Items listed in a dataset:
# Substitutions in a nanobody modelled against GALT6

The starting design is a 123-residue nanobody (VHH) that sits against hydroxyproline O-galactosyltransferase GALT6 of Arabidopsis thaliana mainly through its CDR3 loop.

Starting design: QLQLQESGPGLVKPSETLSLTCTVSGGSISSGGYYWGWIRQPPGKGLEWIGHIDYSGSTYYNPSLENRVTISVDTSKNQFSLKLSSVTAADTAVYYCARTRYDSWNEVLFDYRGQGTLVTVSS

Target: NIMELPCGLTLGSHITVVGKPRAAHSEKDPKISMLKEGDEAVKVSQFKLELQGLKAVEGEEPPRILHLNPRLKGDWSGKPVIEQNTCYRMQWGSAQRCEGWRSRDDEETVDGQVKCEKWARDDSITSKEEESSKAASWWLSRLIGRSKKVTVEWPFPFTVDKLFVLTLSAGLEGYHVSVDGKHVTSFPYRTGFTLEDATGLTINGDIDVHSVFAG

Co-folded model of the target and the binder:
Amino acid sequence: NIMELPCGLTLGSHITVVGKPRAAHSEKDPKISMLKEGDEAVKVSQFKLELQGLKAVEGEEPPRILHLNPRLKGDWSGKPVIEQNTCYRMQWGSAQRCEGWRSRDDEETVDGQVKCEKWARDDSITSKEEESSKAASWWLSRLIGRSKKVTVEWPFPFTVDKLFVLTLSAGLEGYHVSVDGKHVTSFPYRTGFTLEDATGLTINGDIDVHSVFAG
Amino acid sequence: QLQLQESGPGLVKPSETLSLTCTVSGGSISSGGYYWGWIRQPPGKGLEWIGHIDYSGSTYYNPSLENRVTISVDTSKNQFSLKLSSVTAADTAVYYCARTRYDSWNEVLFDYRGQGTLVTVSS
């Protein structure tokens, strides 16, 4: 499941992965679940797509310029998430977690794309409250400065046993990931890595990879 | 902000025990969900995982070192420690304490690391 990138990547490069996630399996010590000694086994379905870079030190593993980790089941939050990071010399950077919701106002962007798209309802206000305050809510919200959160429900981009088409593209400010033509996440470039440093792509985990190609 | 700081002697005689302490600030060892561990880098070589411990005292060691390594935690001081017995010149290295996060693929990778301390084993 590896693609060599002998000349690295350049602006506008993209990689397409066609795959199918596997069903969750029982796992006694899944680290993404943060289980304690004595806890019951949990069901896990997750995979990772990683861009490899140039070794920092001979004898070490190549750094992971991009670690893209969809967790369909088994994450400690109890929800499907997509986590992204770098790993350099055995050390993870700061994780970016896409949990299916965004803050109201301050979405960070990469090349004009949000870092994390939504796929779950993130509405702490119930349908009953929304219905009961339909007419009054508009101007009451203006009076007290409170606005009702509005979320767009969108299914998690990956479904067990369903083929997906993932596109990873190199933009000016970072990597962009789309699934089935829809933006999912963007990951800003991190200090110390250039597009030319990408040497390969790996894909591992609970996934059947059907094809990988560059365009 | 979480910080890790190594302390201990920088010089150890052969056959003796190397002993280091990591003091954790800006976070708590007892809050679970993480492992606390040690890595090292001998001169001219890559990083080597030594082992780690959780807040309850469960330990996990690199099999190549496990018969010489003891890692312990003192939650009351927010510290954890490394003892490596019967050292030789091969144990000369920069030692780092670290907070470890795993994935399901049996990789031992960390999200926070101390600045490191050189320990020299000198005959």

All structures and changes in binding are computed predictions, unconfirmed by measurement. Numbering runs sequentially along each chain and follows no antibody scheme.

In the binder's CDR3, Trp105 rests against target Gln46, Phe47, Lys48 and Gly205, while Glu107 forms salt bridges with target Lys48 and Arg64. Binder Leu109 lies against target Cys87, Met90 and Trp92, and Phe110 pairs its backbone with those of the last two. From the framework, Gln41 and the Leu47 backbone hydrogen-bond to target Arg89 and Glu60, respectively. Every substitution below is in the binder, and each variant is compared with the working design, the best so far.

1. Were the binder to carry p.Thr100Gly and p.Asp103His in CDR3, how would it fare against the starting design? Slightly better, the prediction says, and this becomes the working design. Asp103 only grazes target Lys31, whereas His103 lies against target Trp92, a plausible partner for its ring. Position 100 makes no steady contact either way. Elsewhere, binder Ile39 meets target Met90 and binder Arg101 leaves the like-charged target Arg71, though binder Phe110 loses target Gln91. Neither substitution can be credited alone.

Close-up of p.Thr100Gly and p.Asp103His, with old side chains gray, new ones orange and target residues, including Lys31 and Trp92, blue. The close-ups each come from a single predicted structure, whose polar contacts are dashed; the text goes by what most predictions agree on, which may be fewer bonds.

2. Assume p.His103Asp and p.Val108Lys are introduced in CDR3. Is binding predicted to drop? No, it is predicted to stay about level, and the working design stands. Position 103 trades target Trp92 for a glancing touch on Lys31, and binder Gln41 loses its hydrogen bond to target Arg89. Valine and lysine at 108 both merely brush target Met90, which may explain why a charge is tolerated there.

What is being asked:
What is needed is an exact copy of all the records.

Task answer:
# Substitutions in a nanobody modelled against GALT6

The starting design is a 123-residue nanobody (VHH) that sits against hydroxyproline O-galactosyltransferase GALT6 of Arabidopsis thaliana mainly through its CDR3 loop.

Starting design: QLQLQESGPGLVKPSETLSLTCTVSGGSISSGGYYWGWIRQPPGKGLEWIGHIDYSGSTYYNPSLENRVTISVDTSKNQFSLKLSSVTAADTAVYYCARTRYDSWNEVLFDYRGQGTLVTVSS

Target: NIMELPCGLTLGSHITVVGKPRAAHSEKDPKISMLKEGDEAVKVSQFKLELQGLKAVEGEEPPRILHLNPRLKGDWSGKPVIEQNTCYRMQWGSAQRCEGWRSRDDEETVDGQVKCEKWARDDSITSKEEESSKAASWWLSRLIGRSKKVTVEWPFPFTVDKLFVLTLSAGLEGYHVSVDGKHVTSFPYRTGFTLEDATGLTINGDIDVHSVFAG

Co-folded model of the target and the binder:
Amino acid sequence: NIMELPCGLTLGSHITVVGKPRAAHSEKDPKISMLKEGDEAVKVSQFKLELQGLKAVEGEEPPRILHLNPRLKGDWSGKPVIEQNTCYRMQWGSAQRCEGWRSRDDEETVDGQVKCEKWARDDSITSKEEESSKAASWWLSRLIGRSKKVTVEWPFPFTVDKLFVLTLSAGLEGYHVSVDGKHVTSFPYRTGFTLEDATGLTINGDIDVHSVFAG
Amino acid sequence: QLQLQESGPGLVKPSETLSLTCTVSGGSISSGGYYWGWIRQPPGKGLEWIGHIDYSGSTYYNPSLENRVTISVDTSKNQFSLKLSSVTAADTAVYYCARTRYDSWNEVLFDYRGQGTLVTVSS
């Protein structure tokens, strides 16, 4: 499941992965679940797509310029998430977690794309409250400065046993990931890595990879 | 902000025990969900995982070192420690304490690391 990138990547490069996630399996010590000694086994379905870079030190593993980790089941939050990071010399950077919701106002962007798209309802206000305050809510919200959160429900981009088409593209400010033509996440470039440093792509985990190609 | 700081002697005689302490600030060892561990880098070589411990005292060691390594935690001081017995010149290295996060693929990778301390084993 590896693609060599002998000349690295350049602006506008993209990689397409066609795959199918596997069903969750029982796992006694899944680290993404943060289980304690004595806890019951949990069901896990997750995979990772990683861009490899140039070794920092001979004898070490190549750094992971991009670690893209969809967790369909088994994450400690109890929800499907997509986590992204770098790993350099055995050390993870700061994780970016896409949990299916965004803050109201301050979405960070990469090349004009949000870092994390939504796929779950993130509405702490119930349908009953929304219905009961339909007419009054508009101007009451203006009076007290409170606005009702509005979320767009969108299914998690990956479904067990369903083929997906993932596109990873190199933009000016970072990597962009789309699934089935829809933006999912963007990951800003991190200090110390250039597009030319990408040497390969790996894909591992609970996934059947059907094809990988560059365009 | 979480910080890790190594302390201990920088010089150890052969056959003796190397002993280091990591003091954790800006976070708590007892809050679970993480492992606390040690890595090292001998001169001219890559990083080597030594082992780690959780807040309850469960330990996990690199099999190549496990018969010489003891890692312990003192939650009351927010510290954890490394003892490596019967050292030789091969144990000369920069030692780092670290907070470890795993994935399901049996990789031992960390999200926070101390600045490191050189320990020299000198005959």

All structures and changes in binding are computed predictions, unconfirmed by measurement. Numbering runs sequentially along each chain and follows no antibody scheme.

In the binder's CDR3, Trp105 rests against target Gln46, Phe47, Lys48 and Gly205, while Glu107 forms salt bridges with target Lys48 and Arg64. Binder Leu109 lies against target Cys87, Met90 and Trp92, and Phe110 pairs its backbone with those of the last two. From the framework, Gln41 and the Leu47 backbone hydrogen-bond to target Arg89 and Glu60, respectively. Every substitution below is in the binder, and each variant is compared with the working design, the best so far.

1. Were the binder to carry p.Thr100Gly and p.Asp103His in CDR3, how would it fare against the starting design? Slightly better, the prediction says, and this becomes the working design. Asp103 only grazes target Lys31, whereas His103 lies against target Trp92, a plausible partner for its ring. Position 100 makes no steady contact either way. Elsewhere, binder Ile39 meets target Met90 and binder Arg101 leaves the like-charged target Arg71, though binder Phe110 loses target Gln91. Neither substitution can be credited alone.

Close-up of p.Thr100Gly and p.Asp103His, with old side chains gray, new ones orange and target residues, including Lys31 and Trp92, blue. The close-ups each come from a single predicted structure, whose polar contacts are dashed; the text goes by what most predictions agree on, which may be fewer bonds.

2. Assume p.His103Asp and p.Val108Lys are introduced in CDR3. Is binding predicted to drop? No, it is predicted to stay about level, and the working design stands. Position 103 trades target Trp92 for a glancing touch on Lys31, and binder Gln41 loses its hydrogen bond to target Arg89. Valine and lysine at 108 both merely brush target Met90, which may explain why a charge is tolerated there.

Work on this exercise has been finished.